What lines of the material below include the string "UspA"? Copy all of them.
• • • •
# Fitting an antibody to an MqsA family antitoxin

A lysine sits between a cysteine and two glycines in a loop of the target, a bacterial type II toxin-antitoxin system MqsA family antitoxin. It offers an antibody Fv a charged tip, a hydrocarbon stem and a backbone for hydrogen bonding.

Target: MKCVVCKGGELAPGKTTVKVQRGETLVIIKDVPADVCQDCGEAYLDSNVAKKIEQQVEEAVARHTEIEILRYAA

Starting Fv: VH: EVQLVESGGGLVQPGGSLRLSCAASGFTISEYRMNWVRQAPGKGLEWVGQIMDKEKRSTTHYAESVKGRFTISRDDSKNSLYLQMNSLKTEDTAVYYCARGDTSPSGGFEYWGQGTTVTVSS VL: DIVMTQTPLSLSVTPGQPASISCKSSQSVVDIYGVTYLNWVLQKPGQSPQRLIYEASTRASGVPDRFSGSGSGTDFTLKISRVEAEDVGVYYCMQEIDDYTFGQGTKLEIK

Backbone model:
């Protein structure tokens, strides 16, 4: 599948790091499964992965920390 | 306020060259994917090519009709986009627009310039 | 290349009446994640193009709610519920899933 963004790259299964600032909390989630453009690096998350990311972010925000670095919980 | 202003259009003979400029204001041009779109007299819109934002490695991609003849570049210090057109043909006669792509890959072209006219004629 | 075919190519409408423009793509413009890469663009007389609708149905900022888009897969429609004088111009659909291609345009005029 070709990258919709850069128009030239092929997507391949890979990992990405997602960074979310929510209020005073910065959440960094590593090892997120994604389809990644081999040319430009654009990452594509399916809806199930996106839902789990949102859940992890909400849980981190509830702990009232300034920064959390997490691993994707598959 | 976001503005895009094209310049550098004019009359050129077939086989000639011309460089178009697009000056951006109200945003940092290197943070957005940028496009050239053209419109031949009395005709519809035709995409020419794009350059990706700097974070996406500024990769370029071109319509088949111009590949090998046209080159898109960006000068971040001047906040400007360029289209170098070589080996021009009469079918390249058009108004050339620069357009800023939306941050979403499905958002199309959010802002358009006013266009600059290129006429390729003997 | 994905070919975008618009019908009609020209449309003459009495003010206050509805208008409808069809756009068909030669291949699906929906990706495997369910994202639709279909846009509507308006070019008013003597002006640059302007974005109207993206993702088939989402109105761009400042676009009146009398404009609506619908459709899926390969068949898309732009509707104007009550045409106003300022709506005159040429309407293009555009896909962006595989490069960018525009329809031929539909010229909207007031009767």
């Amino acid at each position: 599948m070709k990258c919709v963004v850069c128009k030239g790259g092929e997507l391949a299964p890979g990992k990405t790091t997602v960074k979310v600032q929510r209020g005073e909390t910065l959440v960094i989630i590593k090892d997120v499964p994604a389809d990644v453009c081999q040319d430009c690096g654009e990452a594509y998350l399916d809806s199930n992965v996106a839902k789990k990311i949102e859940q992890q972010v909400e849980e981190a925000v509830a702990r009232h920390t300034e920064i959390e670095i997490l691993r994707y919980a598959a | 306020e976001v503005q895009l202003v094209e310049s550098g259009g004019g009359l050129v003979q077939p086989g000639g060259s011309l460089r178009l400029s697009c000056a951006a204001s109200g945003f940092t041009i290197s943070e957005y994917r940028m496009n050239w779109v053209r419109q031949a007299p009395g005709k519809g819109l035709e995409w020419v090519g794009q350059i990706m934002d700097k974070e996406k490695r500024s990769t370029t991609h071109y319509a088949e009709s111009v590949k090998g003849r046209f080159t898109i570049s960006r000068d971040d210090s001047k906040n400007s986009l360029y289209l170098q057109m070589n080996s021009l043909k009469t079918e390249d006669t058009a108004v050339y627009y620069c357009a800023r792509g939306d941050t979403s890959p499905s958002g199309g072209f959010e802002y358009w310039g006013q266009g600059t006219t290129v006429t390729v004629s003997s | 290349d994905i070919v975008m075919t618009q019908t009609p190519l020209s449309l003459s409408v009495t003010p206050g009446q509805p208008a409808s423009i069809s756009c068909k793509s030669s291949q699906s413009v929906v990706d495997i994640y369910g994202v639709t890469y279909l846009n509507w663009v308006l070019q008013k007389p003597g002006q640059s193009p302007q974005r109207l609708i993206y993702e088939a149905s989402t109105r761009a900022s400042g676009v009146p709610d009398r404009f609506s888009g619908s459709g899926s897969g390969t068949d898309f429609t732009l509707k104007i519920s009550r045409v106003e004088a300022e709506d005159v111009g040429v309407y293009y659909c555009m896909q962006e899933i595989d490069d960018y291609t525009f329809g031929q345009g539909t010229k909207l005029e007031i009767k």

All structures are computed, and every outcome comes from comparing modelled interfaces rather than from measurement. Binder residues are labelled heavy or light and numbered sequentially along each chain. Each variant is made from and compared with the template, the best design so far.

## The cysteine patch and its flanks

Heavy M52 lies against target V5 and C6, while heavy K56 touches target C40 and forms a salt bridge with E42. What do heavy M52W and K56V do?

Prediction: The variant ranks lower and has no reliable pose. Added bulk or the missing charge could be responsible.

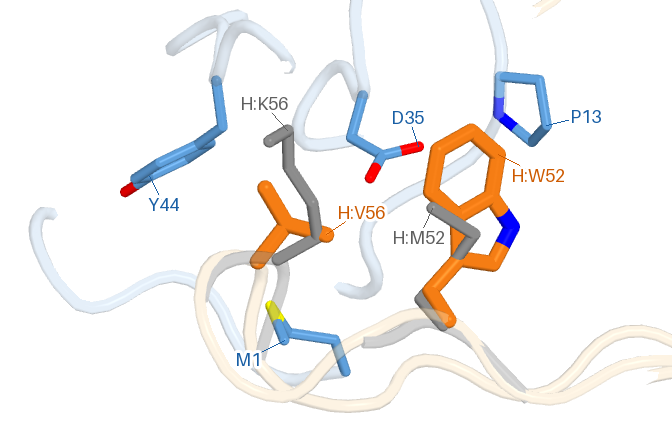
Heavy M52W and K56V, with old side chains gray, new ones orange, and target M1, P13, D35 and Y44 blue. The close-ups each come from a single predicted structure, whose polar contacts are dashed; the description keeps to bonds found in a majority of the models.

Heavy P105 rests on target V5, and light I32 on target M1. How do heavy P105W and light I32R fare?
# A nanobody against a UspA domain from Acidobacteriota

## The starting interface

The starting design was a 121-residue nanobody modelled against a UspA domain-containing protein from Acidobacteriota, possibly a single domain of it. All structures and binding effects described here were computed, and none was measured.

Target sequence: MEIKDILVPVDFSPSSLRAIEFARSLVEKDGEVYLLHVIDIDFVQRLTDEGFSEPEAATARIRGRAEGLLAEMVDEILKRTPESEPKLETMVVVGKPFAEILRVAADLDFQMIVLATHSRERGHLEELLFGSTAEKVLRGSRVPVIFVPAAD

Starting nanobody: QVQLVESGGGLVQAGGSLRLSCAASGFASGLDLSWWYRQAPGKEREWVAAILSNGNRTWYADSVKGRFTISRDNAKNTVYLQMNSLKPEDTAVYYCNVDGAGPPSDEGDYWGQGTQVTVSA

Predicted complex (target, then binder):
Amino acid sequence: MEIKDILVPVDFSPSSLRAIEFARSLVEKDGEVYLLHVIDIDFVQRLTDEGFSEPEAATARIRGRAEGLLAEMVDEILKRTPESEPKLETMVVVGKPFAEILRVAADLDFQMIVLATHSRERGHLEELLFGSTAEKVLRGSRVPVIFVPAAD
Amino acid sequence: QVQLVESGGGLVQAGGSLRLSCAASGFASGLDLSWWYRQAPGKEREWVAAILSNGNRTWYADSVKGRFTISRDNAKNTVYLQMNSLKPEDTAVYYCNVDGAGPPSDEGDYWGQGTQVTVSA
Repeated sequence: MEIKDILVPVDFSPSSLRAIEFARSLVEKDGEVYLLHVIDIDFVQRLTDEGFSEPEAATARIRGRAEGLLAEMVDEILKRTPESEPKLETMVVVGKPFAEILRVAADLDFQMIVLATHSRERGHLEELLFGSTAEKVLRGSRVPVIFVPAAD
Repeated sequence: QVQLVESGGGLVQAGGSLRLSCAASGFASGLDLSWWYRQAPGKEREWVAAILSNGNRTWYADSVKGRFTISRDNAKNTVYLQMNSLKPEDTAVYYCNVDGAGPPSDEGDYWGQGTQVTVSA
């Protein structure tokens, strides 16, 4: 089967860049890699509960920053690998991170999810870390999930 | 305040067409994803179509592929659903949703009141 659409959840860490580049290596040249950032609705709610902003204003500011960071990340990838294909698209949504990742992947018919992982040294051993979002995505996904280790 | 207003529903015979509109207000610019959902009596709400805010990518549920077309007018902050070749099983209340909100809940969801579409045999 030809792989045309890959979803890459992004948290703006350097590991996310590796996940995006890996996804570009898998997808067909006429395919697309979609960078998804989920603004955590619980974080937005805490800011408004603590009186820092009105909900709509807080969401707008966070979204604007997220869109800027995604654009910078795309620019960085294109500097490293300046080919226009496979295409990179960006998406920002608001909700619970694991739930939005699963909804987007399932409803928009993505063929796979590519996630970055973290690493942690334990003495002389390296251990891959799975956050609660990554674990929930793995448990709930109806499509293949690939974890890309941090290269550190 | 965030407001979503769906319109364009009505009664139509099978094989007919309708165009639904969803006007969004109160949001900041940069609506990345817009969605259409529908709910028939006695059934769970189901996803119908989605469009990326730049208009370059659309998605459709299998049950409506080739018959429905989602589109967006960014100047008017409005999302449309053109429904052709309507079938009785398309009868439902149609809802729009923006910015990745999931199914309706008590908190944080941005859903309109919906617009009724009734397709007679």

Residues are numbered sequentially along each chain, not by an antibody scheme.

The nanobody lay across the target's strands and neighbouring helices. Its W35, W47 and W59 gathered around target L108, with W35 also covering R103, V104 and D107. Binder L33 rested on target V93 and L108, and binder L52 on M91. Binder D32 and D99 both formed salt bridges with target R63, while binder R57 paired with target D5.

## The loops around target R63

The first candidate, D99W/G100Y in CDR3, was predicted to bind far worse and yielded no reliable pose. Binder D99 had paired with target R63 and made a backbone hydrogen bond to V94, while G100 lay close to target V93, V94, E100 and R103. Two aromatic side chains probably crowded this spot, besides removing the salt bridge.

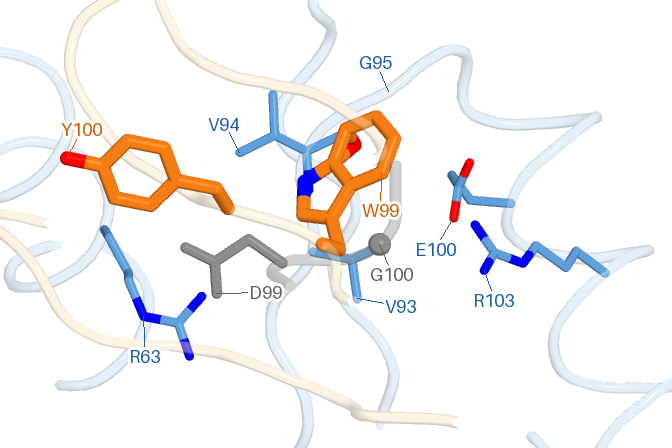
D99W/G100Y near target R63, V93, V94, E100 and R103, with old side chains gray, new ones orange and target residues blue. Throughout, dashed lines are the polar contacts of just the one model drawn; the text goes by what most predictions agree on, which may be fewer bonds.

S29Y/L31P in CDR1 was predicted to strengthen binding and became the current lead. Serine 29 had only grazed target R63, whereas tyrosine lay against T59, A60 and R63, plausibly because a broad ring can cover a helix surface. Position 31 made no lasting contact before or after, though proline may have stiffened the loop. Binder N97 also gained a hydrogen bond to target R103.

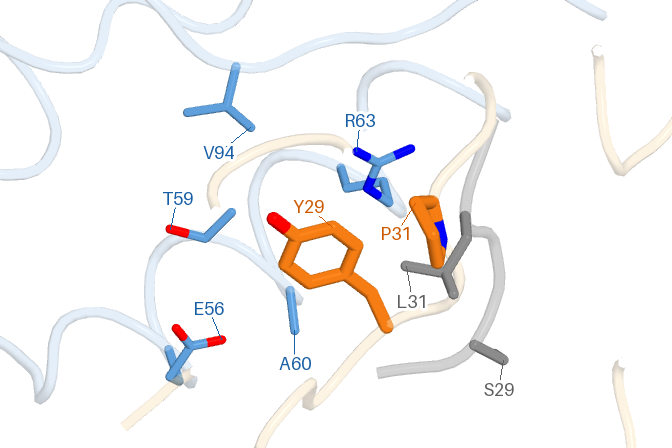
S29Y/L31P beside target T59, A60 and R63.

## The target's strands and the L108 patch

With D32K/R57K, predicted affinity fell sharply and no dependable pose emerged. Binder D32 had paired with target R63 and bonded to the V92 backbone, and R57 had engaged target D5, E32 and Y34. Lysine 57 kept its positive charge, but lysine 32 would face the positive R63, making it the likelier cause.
• • • •
### RESPONSE TO THIS EXERCISE
# A nanobody against a UspA domain from Acidobacteriota
The starting design was a 121-residue nanobody modelled against a UspA domain-containing protein from Acidobacteriota, possibly a single domain of it. All structures and binding effects described here were computed, and none was measured.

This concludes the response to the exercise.